Wording Changes from Ada 2005
Clarified that only characters in the categories defined here are allowed in the source of an Ada program. This was clear in Ada 95, but Amendment 1 dropped the wording instead of correcting it.
A standard source representation is defined that all compilers are expected to process. Since this is the same format as the ACATS, it seems unlikely that there are any implementations that don't meet this requirement. Moreover, other representations are still permitted, and the "impossible or impractical" loophole (see 1.1.3) can be invoked for any implementations that cannot directly process the ACATS.

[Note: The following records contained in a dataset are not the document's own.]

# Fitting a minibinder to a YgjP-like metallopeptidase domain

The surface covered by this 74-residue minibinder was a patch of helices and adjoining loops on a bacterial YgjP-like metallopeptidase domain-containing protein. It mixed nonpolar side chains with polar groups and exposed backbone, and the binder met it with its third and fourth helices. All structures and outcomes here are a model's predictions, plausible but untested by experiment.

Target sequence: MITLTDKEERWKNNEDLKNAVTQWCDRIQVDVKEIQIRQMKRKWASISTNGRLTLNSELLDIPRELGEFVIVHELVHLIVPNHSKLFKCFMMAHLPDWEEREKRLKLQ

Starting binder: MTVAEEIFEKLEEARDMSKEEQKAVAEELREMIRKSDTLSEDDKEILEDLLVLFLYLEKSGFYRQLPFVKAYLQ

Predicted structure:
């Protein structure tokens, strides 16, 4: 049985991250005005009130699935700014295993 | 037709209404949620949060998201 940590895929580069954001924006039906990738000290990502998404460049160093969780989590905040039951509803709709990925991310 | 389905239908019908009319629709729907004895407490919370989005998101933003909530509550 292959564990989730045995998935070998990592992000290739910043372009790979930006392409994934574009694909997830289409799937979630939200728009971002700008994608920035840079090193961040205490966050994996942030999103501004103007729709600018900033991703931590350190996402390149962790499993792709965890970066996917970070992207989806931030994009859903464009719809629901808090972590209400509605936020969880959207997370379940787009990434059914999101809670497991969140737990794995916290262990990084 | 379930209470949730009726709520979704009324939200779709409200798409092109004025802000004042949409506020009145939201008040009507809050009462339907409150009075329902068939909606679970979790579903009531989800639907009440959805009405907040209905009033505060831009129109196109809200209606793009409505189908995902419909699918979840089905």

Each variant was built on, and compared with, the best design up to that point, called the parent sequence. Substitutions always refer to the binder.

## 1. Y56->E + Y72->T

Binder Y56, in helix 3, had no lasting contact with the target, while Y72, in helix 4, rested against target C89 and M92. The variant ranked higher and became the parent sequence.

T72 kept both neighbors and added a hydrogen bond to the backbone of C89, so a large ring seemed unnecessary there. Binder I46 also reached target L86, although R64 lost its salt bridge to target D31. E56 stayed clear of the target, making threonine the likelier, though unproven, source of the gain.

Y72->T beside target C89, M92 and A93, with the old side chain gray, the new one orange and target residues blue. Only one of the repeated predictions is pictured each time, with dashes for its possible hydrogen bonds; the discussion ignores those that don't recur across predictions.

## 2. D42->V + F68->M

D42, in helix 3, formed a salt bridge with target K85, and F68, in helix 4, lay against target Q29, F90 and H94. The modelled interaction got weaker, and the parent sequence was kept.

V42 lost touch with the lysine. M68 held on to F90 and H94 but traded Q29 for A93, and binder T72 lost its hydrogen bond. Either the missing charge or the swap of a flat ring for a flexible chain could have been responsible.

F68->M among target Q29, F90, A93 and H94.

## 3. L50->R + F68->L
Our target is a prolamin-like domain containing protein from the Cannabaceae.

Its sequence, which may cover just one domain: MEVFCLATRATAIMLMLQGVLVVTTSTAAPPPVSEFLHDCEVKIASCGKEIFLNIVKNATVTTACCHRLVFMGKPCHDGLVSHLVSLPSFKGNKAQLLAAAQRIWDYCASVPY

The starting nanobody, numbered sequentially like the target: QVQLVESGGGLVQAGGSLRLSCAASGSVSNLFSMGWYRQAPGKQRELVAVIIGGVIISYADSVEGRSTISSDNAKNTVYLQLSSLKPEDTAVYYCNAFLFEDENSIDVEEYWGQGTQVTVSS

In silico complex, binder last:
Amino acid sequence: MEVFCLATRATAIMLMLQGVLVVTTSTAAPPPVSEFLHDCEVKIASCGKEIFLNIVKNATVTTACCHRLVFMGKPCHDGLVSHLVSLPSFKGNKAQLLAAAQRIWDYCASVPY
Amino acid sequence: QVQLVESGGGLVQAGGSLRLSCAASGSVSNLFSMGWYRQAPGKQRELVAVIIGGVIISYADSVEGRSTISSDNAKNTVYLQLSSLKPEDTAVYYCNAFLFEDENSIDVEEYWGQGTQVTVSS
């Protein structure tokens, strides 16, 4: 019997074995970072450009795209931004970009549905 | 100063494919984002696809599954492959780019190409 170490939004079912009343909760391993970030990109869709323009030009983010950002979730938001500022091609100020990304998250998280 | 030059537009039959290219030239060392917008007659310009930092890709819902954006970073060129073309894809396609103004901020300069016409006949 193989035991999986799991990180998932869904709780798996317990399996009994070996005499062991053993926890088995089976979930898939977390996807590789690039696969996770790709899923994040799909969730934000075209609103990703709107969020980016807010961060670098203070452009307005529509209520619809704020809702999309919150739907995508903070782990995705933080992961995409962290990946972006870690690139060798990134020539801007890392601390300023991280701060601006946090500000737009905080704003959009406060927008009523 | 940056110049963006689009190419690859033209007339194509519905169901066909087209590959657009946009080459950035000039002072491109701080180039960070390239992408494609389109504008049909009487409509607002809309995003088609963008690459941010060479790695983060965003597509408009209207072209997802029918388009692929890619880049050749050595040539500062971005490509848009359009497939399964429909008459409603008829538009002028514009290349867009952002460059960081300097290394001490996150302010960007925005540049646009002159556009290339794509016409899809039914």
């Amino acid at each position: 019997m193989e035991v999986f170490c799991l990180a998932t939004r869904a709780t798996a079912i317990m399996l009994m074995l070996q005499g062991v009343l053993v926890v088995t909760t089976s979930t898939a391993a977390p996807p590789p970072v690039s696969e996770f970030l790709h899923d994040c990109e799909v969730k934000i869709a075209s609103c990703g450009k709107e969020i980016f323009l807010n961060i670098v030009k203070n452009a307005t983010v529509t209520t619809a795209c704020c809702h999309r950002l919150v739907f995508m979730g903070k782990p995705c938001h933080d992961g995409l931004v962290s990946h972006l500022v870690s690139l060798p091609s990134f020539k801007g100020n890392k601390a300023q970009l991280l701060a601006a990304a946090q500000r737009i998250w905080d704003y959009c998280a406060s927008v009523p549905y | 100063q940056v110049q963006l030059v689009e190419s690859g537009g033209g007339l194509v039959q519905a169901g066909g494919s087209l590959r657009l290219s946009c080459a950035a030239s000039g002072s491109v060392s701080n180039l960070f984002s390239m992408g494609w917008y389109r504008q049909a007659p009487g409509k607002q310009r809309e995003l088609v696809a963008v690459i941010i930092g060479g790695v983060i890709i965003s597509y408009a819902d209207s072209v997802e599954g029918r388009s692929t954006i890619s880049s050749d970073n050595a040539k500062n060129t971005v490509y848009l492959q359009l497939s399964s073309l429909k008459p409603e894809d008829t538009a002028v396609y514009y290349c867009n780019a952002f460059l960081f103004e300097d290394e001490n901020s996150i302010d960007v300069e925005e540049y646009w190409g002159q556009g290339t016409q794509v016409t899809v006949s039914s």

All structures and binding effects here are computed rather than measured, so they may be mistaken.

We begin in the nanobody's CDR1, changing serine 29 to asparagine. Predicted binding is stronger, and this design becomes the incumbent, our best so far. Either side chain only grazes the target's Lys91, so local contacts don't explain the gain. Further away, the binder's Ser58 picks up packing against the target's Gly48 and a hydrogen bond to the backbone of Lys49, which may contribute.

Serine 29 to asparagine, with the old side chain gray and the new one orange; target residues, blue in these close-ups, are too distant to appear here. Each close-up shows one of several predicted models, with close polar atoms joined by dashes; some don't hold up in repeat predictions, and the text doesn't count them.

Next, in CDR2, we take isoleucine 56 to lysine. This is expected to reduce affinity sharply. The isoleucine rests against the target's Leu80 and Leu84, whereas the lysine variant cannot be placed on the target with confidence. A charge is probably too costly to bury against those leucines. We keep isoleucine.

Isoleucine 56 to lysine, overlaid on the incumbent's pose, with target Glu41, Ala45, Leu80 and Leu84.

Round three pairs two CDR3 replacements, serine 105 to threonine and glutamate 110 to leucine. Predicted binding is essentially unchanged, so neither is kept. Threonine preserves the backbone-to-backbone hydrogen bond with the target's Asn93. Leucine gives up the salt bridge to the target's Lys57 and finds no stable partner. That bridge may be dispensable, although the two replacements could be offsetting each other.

Wording Changes from Ada 2012
The interpretation of Ada source that is in Normalization Form C but not in Normalization Form KC is no longer implementation-defined. This change could potentially change the meaning of a program for a compiler that normalized all program source to Normalization Form KC before processing it. We don't document this as an inconsistency as such handling was previously implementation defined (so any such code was already defined to be not portable), and we're not aware of any compiler that normalized source code (so we don't expect to see this problem in the real world).